Physics Questions People Ask Fermilab

Pure Antineutron Beams


I am a physics student in Germany. I haven't had particle physics yet, so I'd be glad if you answered me one question:

How do you create more or less pure anti-neutron beams in your accelerator??

I'm sure it's possible somehow but I just don't know the way to relize that.

The "options" I got to know by now:

  • collision of anti-protons with carbon nuclei can result in anti-neutrons
  • decay of lambda-particles (how would you create them?)
I guess the main problem is how to prevent neutron production during the processes or how to separate neutrons and anti-neutrons then....

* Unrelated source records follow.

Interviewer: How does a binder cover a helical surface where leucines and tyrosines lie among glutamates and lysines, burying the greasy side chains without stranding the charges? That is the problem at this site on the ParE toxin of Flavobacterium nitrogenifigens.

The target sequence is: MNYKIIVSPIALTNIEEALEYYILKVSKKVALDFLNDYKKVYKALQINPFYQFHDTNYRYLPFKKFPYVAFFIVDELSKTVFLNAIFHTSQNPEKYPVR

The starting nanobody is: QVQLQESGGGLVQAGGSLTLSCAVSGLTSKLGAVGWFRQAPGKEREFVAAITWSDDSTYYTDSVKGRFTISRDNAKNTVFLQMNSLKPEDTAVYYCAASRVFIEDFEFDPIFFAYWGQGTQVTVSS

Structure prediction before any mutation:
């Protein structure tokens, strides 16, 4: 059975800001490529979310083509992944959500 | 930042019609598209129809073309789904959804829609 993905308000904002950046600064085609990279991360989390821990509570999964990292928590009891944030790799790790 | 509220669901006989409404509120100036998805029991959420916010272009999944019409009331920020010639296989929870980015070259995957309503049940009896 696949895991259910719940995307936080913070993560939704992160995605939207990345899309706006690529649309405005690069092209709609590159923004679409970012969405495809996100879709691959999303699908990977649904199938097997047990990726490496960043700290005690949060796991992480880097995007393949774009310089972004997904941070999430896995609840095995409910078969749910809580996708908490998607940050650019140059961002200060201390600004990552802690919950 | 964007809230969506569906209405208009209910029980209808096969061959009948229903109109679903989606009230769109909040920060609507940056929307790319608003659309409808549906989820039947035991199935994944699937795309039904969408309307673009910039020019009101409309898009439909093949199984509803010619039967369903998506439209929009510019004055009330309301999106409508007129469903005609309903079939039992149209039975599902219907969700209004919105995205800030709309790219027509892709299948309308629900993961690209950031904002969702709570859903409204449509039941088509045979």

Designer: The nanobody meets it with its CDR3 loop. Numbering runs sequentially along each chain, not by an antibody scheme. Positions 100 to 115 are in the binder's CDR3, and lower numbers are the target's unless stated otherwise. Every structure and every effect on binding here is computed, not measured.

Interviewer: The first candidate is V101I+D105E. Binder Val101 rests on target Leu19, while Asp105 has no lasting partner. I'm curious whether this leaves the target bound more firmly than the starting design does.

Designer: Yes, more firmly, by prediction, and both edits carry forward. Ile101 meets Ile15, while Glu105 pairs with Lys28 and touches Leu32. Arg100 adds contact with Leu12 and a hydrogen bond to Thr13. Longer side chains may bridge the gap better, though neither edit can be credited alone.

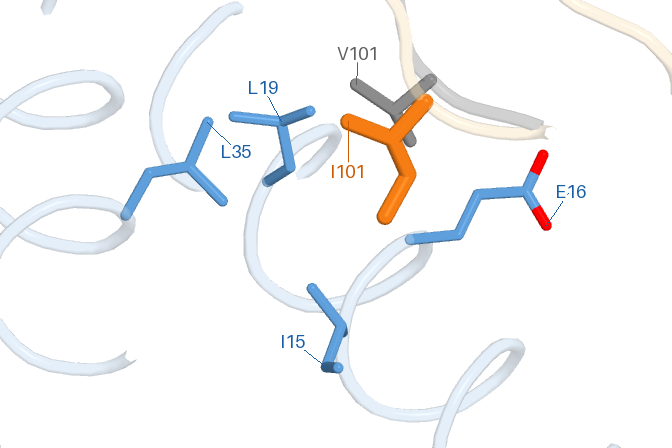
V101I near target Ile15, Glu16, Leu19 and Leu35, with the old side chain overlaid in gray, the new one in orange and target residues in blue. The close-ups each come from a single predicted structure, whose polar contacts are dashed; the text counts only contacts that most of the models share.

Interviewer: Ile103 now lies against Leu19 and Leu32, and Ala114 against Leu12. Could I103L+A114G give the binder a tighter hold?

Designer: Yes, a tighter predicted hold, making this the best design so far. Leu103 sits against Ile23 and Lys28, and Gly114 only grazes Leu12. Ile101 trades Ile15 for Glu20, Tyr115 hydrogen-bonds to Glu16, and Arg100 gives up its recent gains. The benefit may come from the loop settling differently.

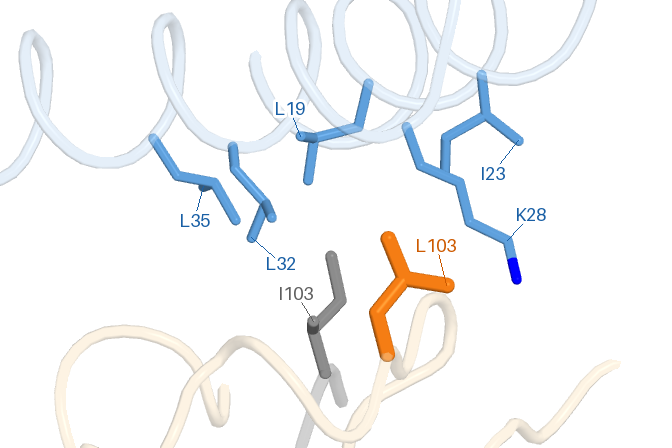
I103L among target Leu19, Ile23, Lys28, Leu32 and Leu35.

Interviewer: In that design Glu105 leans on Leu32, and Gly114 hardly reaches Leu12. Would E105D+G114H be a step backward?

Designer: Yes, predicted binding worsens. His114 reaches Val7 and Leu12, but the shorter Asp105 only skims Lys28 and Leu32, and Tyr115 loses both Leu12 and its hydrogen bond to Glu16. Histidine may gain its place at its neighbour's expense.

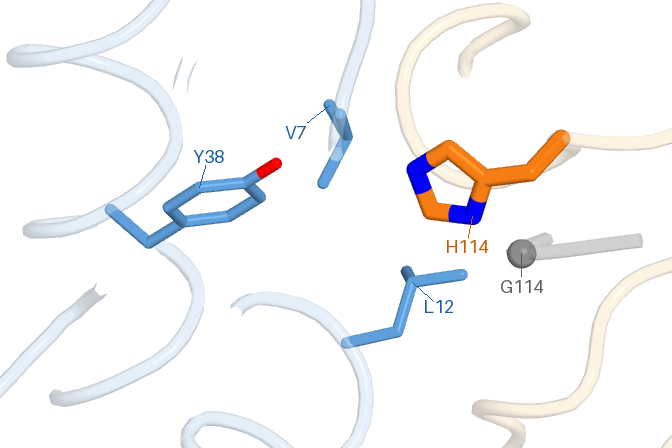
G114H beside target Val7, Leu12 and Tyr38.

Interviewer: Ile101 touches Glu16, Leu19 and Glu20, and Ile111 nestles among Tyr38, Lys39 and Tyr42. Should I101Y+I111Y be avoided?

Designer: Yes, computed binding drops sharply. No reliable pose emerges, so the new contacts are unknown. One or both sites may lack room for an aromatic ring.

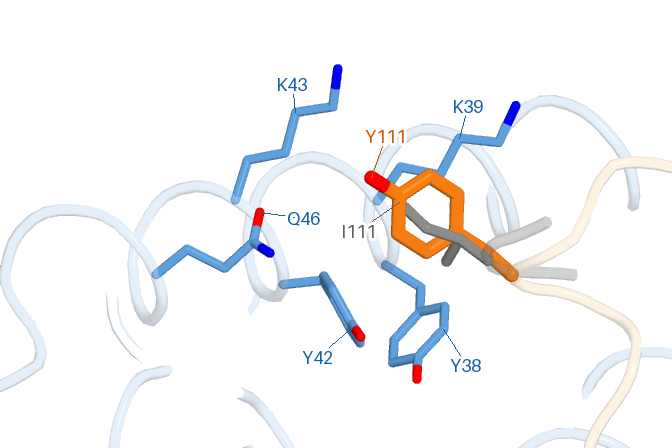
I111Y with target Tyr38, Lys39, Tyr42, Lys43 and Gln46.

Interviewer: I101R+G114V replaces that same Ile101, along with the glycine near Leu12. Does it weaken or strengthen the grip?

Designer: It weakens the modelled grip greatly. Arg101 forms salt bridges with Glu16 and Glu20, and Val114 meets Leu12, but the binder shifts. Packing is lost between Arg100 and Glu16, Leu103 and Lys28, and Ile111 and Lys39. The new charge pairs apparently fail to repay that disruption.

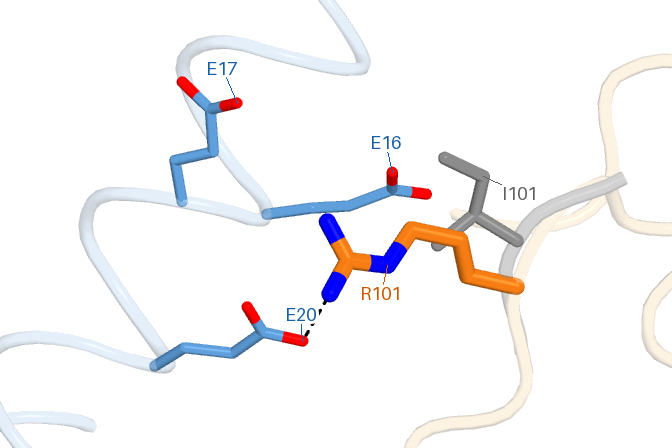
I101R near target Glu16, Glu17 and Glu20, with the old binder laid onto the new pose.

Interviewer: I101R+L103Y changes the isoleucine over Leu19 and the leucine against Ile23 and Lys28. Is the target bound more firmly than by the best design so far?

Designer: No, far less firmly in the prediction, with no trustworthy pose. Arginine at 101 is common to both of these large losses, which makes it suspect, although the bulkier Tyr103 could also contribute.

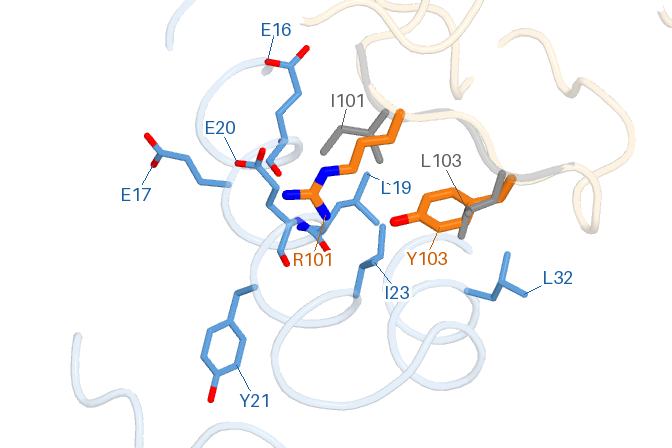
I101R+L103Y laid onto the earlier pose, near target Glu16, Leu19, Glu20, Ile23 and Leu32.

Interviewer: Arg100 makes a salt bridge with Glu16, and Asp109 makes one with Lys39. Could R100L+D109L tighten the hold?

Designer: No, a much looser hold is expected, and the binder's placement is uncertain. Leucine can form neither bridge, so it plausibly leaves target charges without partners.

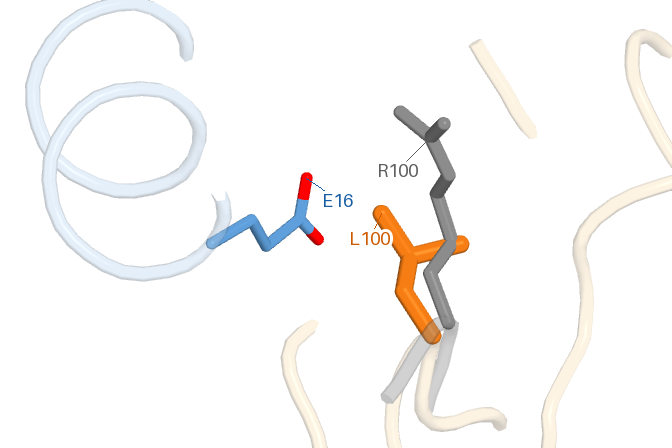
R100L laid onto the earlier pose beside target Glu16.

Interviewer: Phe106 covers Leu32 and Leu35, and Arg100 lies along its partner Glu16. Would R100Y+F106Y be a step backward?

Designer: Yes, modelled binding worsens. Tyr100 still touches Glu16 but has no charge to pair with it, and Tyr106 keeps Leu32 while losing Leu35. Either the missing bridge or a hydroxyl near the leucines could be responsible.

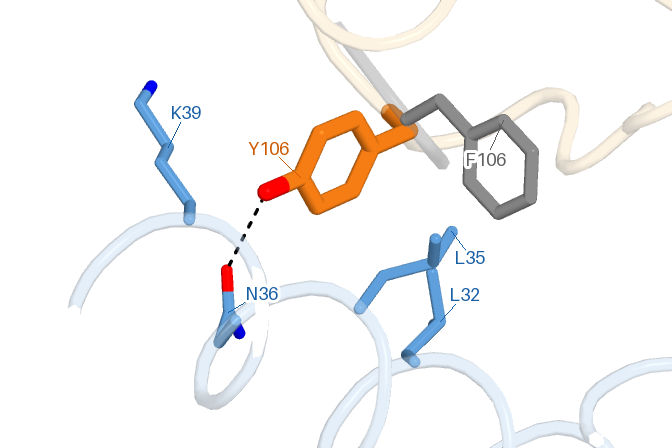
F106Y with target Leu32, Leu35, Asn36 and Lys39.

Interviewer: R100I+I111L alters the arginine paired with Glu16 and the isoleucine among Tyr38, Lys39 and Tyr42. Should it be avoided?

I really thank you very much for helping me!
Please reply.

Yours sincerely,
Alexander Windel

Dear Alex,

It is nice to see an enthusiastic student asking questions like this, it made me stop and think for a while. My answer is based upon an article in Physics Letters, Vol 23, page 160-163, "Further Results on the charge exchange pbar p -> nbar n at 5, 6, 7 and 9 GeV/c. The basic idea would be to take a beam of relatively low energy antiprotons such as we have stored in the Accumulator (8.9 GeV/c) and interact them with a hydrogen target (either a liquid target or a gas jet) . By looking in the forward direction you would get mainly antineutrons since the the angular distribution of the antineutrons is very strongly peaked in the forward direction. A sweeping magnet after the target would get rid of charged particles produced in other unwanted interactions. I hope this helps.